[Records for this task]

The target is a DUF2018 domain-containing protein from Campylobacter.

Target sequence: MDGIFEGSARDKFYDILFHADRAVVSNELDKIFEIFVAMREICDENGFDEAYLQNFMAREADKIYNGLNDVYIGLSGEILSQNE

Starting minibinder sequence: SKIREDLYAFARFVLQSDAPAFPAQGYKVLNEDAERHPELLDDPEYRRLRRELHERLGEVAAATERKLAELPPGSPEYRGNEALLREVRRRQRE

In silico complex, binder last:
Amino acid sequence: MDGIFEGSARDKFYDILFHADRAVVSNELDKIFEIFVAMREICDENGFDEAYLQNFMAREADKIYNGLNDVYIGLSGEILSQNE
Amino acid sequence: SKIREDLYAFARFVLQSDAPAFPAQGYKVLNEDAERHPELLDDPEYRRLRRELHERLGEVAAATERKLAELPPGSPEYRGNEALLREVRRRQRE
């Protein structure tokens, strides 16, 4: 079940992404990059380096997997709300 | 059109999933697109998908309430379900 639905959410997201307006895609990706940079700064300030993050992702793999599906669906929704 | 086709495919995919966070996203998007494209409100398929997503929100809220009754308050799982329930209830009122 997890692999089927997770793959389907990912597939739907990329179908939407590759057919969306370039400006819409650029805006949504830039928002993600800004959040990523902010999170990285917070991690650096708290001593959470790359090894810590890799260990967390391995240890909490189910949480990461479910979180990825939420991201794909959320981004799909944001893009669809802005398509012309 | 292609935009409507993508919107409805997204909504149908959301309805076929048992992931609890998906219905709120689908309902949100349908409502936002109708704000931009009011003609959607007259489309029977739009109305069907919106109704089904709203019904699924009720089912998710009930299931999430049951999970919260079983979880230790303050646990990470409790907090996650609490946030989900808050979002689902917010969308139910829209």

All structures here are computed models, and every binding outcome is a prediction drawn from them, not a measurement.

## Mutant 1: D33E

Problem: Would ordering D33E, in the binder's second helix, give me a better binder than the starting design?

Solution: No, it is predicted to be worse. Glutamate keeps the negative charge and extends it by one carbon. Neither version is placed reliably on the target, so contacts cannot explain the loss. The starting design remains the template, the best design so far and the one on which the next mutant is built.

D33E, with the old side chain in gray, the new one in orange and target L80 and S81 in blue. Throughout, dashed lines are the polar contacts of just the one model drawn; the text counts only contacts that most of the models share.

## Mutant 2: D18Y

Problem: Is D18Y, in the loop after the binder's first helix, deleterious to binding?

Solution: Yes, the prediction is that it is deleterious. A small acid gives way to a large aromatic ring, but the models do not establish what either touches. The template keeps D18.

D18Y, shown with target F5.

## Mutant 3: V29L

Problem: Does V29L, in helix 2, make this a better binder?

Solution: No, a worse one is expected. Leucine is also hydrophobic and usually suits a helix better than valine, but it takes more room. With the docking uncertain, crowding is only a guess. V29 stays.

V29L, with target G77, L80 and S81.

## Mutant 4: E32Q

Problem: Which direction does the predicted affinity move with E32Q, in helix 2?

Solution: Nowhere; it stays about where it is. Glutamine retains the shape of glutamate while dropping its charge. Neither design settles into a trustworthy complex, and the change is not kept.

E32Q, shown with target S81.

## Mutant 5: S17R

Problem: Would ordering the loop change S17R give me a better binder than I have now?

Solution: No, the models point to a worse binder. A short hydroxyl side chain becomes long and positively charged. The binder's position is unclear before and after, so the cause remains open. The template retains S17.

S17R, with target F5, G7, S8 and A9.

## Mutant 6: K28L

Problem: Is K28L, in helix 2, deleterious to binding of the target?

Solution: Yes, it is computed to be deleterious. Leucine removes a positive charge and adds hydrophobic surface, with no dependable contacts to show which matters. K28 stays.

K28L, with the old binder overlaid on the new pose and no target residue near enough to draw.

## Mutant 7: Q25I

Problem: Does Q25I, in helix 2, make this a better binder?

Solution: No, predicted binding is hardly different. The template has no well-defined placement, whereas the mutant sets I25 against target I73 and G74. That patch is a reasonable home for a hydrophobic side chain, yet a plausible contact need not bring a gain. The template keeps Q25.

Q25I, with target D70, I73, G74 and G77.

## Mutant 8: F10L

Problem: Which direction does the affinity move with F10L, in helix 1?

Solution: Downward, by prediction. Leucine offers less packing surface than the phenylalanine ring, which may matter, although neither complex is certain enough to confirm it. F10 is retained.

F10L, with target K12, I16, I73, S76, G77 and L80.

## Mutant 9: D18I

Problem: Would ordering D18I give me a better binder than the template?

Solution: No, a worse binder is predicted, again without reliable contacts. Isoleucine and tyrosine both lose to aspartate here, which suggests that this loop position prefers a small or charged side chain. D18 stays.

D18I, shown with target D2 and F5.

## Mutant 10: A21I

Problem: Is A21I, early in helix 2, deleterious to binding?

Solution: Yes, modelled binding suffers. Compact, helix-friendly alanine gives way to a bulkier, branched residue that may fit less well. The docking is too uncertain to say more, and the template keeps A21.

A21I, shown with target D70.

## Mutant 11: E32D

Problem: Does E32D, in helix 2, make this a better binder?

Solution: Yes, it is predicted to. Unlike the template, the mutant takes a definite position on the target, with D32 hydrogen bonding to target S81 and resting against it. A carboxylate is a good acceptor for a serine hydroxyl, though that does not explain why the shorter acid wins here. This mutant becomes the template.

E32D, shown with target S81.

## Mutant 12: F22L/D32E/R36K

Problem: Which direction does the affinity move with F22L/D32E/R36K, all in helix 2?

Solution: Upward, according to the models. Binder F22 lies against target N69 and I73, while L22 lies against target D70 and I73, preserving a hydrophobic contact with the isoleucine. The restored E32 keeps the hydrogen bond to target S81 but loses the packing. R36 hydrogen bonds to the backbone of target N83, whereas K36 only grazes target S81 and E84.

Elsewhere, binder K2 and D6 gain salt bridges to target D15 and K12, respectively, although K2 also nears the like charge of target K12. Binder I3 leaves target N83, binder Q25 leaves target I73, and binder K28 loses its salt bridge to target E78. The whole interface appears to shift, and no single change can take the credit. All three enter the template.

[/Records for this task]

(Activity) Tell how many lines above include "Would", and add no other text.

(Task solution) 3